[DESCRIPTION OF THE TASK] Nothing outside the lines below from the one containing "E64->V with target Y102, S103 and M106." through the one containing "## L36->H/F56->L/L63->F" is to be printed; print those exactly, ends included, and drop the pictures.

[SOURCE INFORMATION]
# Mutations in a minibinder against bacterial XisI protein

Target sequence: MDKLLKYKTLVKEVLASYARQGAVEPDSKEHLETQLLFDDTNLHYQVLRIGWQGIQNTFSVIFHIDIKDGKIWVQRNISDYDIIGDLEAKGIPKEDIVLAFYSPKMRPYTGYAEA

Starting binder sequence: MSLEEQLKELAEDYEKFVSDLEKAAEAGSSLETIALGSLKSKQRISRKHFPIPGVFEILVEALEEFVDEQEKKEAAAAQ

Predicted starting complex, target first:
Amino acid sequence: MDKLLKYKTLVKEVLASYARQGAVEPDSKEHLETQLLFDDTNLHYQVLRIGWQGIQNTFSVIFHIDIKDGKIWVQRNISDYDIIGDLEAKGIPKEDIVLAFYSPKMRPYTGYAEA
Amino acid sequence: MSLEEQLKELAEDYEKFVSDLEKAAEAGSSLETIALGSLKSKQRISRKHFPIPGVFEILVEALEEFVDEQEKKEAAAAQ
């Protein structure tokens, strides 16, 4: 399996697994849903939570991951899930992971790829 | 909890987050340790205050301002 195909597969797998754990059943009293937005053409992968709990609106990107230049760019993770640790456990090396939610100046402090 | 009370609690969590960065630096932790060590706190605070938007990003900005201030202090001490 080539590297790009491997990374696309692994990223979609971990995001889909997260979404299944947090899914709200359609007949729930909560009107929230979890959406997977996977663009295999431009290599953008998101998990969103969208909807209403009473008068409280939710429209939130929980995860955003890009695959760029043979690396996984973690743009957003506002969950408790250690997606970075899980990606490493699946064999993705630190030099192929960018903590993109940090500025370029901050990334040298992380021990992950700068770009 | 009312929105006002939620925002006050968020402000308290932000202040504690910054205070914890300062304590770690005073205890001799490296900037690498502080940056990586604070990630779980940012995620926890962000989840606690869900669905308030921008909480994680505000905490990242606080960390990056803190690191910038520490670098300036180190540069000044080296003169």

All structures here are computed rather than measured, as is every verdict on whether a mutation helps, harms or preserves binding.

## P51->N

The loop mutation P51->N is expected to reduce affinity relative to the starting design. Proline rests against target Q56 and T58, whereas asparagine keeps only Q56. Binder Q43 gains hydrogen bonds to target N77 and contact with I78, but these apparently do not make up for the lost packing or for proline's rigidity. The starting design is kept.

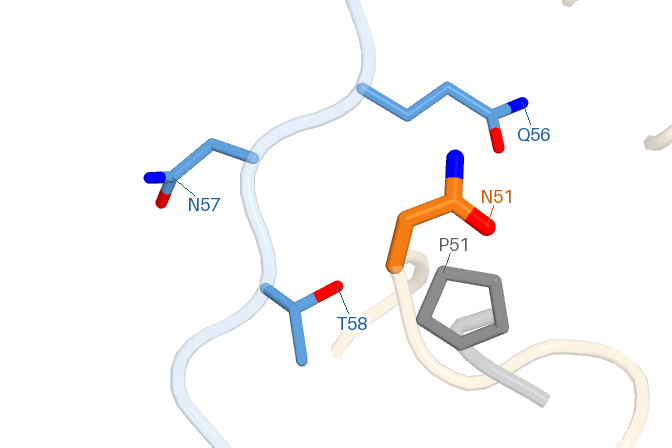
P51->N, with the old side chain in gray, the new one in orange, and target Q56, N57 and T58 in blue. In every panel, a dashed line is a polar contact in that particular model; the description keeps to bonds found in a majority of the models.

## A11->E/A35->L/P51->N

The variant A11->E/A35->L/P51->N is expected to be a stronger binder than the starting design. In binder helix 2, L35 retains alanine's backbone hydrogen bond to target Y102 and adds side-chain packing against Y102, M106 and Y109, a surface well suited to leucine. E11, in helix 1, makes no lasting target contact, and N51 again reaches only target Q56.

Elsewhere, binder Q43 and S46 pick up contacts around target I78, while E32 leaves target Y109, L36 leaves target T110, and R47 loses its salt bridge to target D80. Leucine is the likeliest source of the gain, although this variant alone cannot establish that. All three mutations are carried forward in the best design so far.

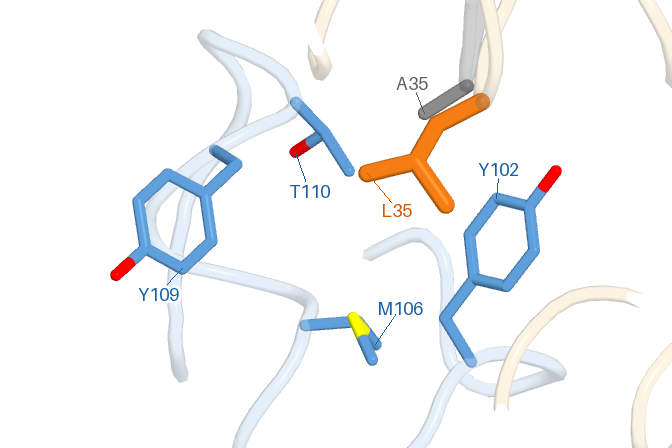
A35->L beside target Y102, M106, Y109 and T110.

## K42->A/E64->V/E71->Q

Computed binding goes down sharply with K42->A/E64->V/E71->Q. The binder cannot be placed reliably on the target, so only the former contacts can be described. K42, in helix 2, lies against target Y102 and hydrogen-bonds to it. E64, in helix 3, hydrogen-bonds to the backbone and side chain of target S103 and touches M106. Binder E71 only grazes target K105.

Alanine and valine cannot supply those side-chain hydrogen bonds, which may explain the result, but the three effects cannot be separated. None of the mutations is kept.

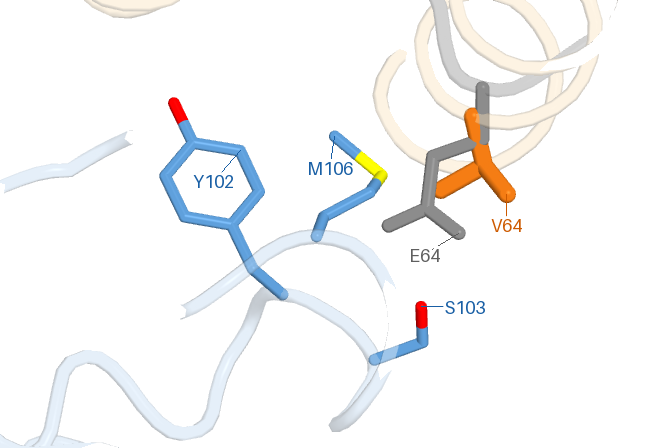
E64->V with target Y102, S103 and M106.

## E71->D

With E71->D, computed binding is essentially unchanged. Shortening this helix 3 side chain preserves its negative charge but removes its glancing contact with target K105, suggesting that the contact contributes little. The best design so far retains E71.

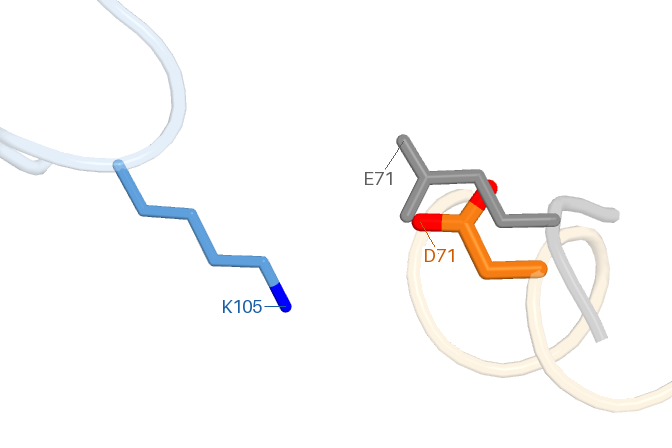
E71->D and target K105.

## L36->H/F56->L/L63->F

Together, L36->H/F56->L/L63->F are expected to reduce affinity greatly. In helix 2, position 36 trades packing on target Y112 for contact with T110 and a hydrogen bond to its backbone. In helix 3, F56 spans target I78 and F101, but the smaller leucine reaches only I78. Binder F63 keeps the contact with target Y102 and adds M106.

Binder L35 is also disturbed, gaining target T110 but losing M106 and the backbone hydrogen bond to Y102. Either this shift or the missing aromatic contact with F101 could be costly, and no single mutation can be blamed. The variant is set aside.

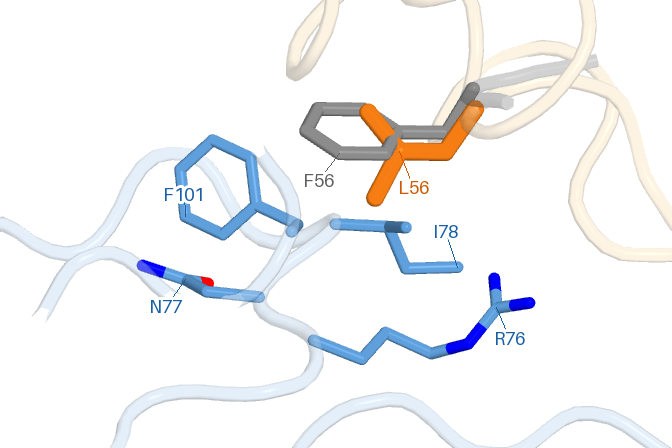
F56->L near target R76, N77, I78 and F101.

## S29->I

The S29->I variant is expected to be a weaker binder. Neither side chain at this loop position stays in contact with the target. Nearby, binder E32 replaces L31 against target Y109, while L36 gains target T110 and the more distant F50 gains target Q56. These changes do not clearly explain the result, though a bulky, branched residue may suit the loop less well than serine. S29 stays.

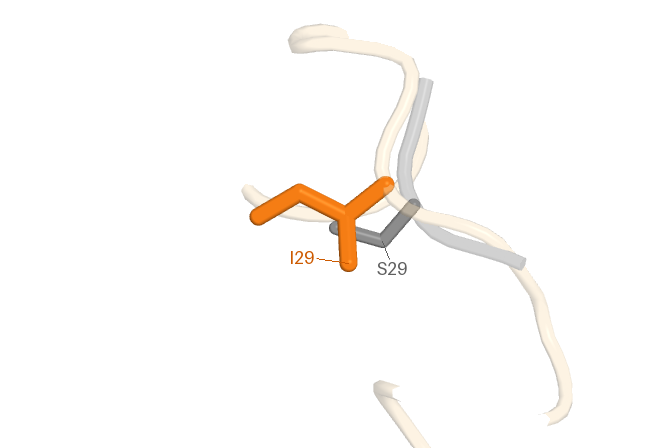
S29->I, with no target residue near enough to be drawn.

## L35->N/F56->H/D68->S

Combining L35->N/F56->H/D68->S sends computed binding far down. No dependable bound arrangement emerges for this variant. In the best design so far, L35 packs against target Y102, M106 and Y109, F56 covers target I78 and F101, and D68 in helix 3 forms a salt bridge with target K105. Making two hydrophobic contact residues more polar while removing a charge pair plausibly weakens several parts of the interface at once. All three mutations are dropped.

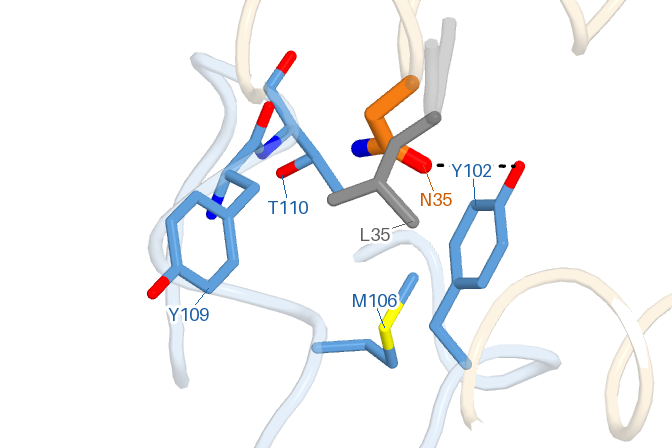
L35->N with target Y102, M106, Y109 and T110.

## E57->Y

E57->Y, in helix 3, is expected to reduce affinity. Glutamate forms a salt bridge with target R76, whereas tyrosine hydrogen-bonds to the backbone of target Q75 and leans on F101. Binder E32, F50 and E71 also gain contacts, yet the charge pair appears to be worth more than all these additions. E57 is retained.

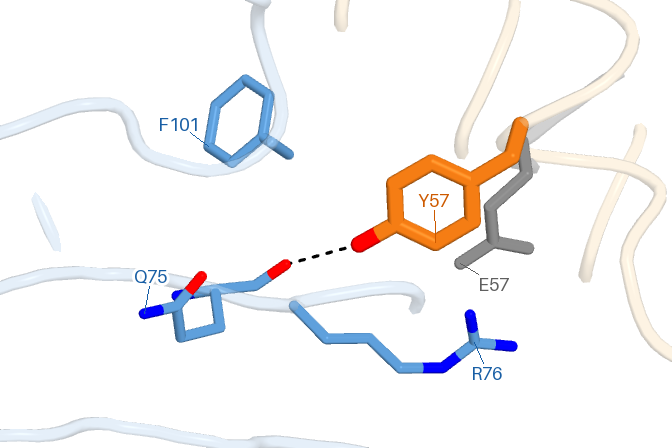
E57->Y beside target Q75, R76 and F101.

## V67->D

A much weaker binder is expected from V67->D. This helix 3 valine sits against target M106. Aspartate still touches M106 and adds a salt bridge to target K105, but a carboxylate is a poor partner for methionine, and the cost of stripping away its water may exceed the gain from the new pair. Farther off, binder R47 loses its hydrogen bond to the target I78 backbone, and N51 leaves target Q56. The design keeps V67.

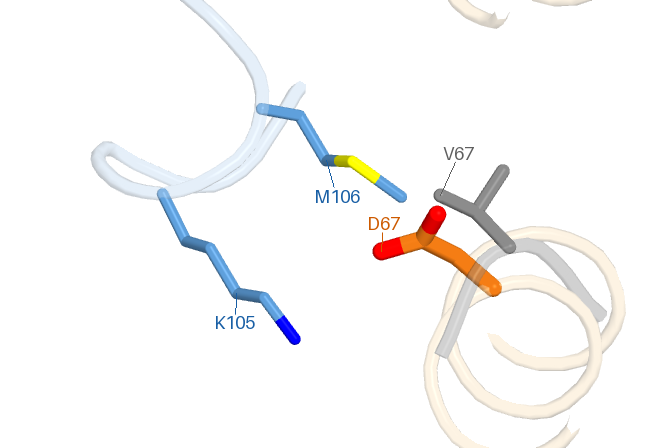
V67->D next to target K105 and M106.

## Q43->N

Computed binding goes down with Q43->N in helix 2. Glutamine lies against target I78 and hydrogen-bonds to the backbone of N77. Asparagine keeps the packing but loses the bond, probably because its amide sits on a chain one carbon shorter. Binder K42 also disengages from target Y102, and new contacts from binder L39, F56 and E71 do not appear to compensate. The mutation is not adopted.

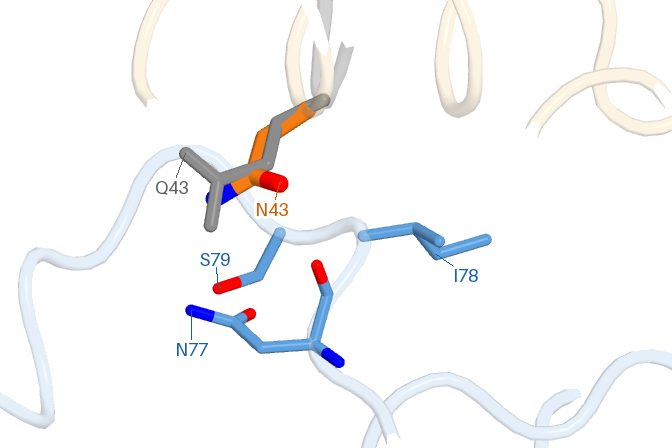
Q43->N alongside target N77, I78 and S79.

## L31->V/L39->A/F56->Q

[EXERCISE RESPONSE]
E64->V with target Y102, S103 and M106.

## E71->D

With E71->D, computed binding is essentially unchanged. Shortening this helix 3 side chain preserves its negative charge but removes its glancing contact with target K105, suggesting that the contact contributes little. The best design so far retains E71.

E71->D and target K105.

## L36->H/F56->L/L63->F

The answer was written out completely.